Я вздохнула, легла на бок и… получила очень больной щипок за бок.
– Эй, – воскликнула я и повернулась к супругу, – ты что?
– Хр-р-р.
– Перестань прикидываться, – велела я, – с какой стати ты решил щипаться? Теперь синяк будет.
– Хр-р-р.
Я потрясла мужа.
– Не старайся! Не верю.
– Штрафные санкции. Двести приседаний, – объявил голос.
– Вот только тебя не хватало, – вздохнула я, – спи спокойно, дорогой пояс.
В ту же секунду невидимые пальцы стали интенсивно дергать меня за кожу в районе талии. Понадобилось совсем немного времени, чтобы сообразить: Степа тут ни при чем. Щипок – работа озверевшего «Волшебника».
– Штрафная санкция двести приседаний, штрафная санкция двести приседаний, – монотонно бубнил голос.
С каждым повторением мне делалось все больнее и больнее. Я вскочила с постели, схватила телефон и, забыв о воспитании, позвонила Маргарите за полночь.

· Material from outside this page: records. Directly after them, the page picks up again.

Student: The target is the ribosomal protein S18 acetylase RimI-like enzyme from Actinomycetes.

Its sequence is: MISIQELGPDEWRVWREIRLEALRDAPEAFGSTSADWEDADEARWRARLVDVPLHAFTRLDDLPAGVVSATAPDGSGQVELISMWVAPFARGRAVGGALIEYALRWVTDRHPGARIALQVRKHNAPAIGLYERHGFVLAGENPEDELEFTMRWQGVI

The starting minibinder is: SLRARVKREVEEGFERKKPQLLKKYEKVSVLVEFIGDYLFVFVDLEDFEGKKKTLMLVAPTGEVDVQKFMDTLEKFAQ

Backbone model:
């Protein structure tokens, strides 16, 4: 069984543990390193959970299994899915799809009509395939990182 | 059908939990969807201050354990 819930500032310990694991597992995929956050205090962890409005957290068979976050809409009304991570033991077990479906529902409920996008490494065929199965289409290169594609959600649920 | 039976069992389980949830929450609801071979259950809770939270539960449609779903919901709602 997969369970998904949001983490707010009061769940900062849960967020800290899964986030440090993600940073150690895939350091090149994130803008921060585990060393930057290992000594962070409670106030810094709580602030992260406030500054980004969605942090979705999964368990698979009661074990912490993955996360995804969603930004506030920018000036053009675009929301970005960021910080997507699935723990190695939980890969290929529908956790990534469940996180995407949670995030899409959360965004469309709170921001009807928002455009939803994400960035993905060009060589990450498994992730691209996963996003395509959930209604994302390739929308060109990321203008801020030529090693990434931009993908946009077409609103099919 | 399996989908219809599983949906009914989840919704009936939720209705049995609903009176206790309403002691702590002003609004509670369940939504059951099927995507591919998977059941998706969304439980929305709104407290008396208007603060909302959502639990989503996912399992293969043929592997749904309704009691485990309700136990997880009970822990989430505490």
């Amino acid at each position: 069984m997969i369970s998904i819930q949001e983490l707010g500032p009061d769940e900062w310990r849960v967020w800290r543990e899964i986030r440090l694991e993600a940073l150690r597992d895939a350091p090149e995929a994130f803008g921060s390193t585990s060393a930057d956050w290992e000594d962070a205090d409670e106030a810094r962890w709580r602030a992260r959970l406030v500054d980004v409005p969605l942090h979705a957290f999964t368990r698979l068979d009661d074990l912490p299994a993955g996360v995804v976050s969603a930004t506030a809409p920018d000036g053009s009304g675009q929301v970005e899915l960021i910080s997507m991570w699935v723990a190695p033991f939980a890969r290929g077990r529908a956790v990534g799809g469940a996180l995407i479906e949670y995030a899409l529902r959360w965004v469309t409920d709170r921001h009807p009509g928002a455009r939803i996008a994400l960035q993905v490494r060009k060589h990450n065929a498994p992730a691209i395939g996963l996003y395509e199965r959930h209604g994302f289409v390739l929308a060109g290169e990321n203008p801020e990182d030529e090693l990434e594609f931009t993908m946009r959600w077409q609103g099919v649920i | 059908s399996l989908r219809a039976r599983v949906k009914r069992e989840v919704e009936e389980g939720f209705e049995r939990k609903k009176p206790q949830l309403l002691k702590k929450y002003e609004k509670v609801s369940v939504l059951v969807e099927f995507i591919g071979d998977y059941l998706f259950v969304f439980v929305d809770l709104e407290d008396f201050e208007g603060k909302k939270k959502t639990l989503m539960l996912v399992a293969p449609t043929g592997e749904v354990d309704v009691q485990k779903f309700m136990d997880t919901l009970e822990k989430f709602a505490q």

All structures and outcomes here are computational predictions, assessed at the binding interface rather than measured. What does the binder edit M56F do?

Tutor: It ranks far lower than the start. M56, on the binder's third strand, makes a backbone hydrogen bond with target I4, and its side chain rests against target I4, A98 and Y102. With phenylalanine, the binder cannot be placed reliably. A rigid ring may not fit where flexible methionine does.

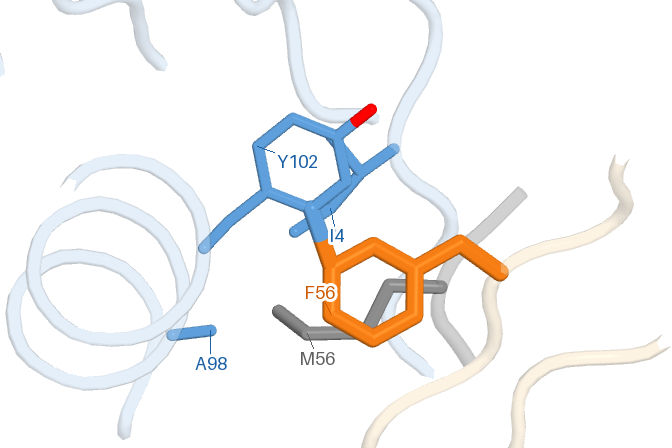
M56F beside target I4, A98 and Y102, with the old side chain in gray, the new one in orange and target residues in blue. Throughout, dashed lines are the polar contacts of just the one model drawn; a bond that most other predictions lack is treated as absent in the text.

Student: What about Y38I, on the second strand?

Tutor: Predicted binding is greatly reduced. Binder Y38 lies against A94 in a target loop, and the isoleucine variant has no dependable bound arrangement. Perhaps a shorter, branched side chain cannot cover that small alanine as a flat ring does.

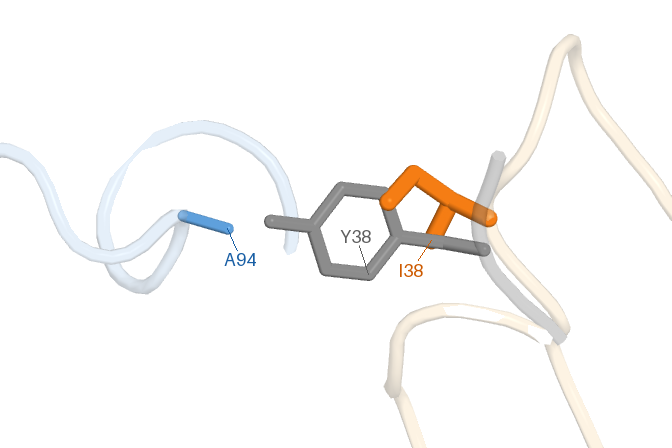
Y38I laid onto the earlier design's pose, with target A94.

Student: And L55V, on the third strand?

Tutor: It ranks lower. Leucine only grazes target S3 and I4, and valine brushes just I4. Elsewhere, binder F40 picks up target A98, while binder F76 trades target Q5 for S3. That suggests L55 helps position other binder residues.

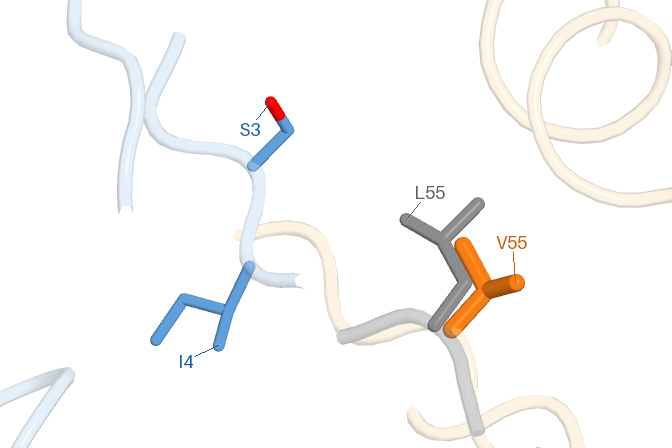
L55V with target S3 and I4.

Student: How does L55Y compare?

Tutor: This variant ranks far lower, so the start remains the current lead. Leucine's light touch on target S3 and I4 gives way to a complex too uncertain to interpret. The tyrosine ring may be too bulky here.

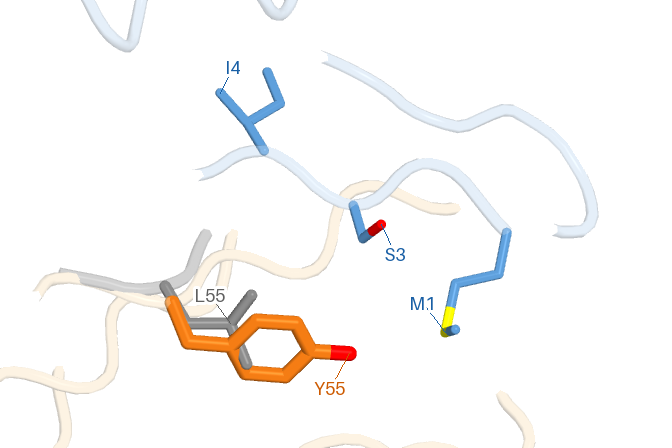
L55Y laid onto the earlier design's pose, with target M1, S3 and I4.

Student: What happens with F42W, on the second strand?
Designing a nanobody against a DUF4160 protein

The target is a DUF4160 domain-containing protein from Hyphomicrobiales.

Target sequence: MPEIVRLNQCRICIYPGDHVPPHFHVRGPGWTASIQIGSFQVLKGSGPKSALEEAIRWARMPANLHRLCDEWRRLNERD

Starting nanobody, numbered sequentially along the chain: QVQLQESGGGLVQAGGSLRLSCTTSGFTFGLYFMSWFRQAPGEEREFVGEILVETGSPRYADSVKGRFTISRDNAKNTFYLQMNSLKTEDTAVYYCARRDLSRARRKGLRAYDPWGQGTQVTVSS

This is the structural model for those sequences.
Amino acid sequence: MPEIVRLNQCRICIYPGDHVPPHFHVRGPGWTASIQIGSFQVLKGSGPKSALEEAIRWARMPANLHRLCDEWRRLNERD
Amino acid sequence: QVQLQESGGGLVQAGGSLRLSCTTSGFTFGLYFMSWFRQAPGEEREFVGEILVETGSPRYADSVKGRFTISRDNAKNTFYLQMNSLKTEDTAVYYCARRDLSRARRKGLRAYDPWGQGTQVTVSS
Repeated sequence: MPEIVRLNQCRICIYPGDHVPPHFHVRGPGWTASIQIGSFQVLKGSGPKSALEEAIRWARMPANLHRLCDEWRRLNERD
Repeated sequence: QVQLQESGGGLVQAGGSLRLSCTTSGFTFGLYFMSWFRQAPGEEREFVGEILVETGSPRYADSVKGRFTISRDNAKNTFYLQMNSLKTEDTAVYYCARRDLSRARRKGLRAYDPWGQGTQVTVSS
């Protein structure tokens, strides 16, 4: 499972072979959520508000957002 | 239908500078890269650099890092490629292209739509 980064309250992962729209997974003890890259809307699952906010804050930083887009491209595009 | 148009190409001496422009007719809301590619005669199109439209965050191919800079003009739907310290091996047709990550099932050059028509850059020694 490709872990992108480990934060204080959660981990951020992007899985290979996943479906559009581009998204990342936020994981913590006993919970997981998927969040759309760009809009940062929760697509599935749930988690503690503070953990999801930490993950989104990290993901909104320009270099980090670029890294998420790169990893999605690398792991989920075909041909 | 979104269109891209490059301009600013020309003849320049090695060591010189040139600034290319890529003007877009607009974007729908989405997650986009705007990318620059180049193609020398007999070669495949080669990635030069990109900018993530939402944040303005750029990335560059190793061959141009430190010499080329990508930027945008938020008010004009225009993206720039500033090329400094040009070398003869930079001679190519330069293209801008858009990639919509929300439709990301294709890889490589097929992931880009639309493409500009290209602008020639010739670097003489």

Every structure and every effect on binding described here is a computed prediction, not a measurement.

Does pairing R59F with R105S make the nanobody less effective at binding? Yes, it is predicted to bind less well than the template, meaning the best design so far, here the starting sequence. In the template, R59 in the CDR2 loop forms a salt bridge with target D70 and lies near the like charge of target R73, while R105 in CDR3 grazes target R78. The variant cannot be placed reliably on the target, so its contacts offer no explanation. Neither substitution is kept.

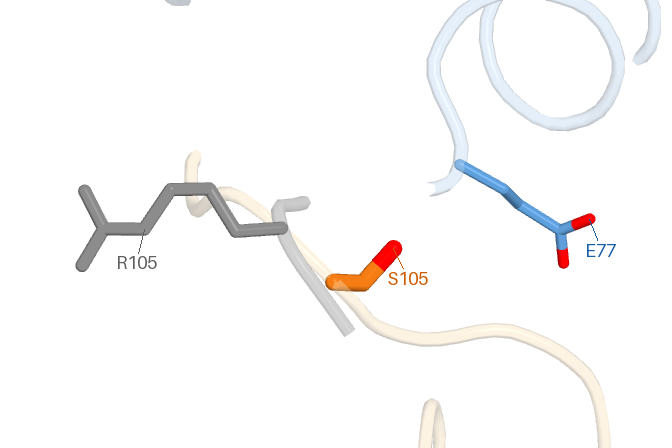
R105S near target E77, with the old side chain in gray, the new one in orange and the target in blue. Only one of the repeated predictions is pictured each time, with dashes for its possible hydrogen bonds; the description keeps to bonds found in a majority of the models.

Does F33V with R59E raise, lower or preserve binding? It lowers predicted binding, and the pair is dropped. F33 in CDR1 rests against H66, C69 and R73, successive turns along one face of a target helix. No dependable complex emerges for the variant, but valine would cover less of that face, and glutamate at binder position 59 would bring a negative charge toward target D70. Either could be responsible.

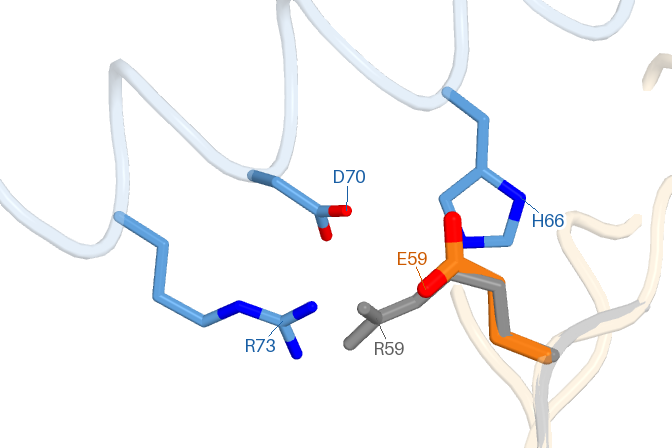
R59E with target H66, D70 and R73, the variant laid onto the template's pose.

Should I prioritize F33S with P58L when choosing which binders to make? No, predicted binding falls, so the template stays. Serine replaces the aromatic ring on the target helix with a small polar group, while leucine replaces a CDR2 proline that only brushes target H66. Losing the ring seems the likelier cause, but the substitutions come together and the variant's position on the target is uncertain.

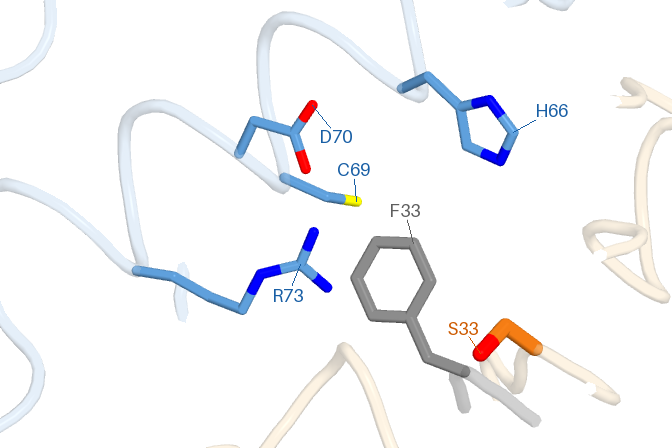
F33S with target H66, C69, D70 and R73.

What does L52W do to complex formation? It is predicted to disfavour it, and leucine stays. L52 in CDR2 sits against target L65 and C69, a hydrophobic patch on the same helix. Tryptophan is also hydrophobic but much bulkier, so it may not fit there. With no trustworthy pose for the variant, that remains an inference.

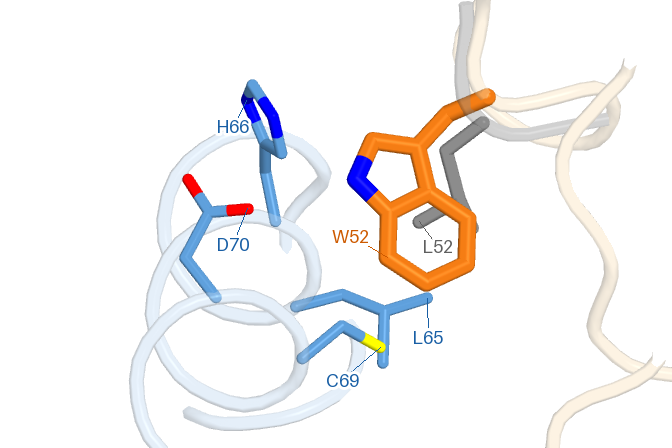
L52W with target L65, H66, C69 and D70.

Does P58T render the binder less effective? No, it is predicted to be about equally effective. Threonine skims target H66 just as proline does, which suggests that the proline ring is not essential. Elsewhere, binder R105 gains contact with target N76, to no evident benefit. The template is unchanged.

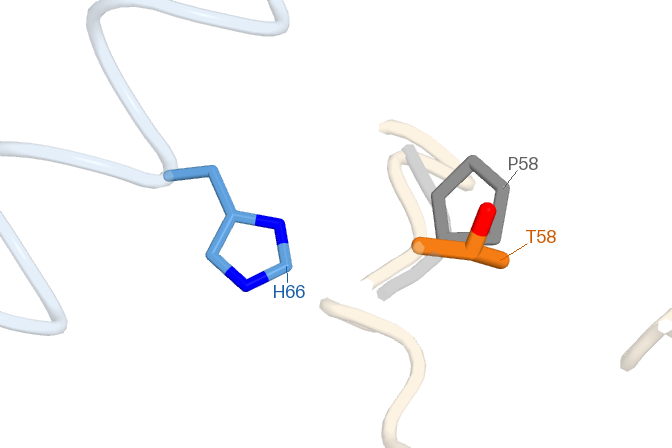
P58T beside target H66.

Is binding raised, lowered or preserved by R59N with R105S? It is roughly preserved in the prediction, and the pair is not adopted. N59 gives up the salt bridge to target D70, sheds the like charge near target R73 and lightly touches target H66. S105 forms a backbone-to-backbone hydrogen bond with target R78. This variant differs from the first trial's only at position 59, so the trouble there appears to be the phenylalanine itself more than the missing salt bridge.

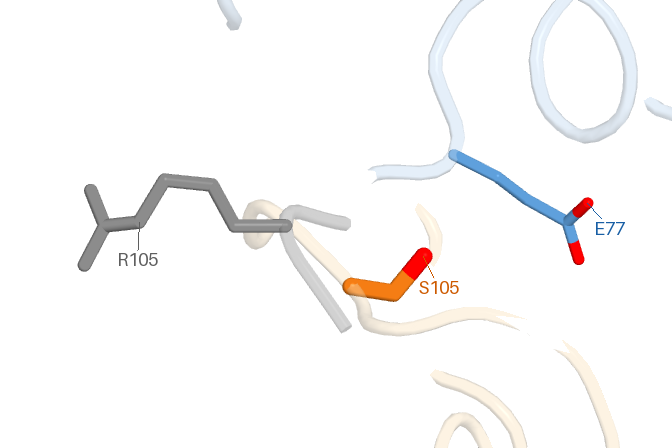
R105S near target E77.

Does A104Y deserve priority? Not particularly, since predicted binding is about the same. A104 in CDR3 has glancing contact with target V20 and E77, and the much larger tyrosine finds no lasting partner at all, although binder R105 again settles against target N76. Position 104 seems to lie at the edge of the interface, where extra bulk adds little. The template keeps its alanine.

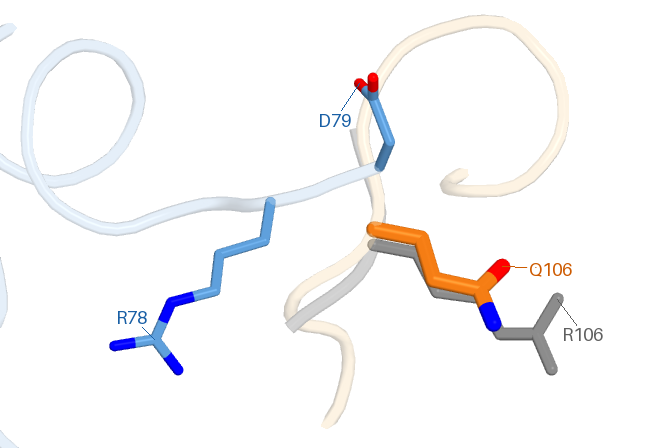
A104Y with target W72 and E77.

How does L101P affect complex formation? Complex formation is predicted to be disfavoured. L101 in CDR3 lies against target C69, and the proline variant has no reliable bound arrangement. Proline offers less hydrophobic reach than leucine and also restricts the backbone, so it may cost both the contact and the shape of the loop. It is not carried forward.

– Виолочка, как дела, – прикинулась сладкой мармеладкой дама, – помните, что у нас завтра пресс-конференция?
Я взвизгнула.
– Что стряслось? – испугалась Рита. – Вы заболели?
– Штрафная санкция двести приседаний, – в очередной раз объявил пояс.
– Слышали? – простонала я.
– Ну… э… э… ну…
– Я хочу спать, а он щиплется, – пожаловалась я.
– Десерт слопали, – пролепетала Маргарита.
– И что? Ой! Ой! – подпрыгнула я. – Больно-то как!
– Ариночка-Виолочка… ну… э… э… ну…
– Говорите правду, – потребовала я.
– Начинайте приседать!
– Ночью?
– Штрафные санкции всегда вводятся после полуночи.
– Бред! – возмутилась я.
Маргарита возразила:
– Наоборот. Тонкий психологический расчет. Пояс не отстанет, пока вы не выполните составленную им программу. Она точно рассчитана на сжигание лишней энергии. Попрыгаете, побегаете пару ночей. А потом, когда после сытного обеда лапка за пирожным потянется, вы вспомните, что вам за пару минут удовольствия придется ночью потеть, и не возьмете десерт.
– В договоре указано: пояс не включается! Ой! – взвизгнула я.
– Виолочка-Ариночка, лапочка-кошечка, вы же знаете, что произошла накладка, – заныла Рита, – приседайте, моя розочка-мимозочка. Выполните программу, пояс отстанет. Он исключительно для красоты вашей старается.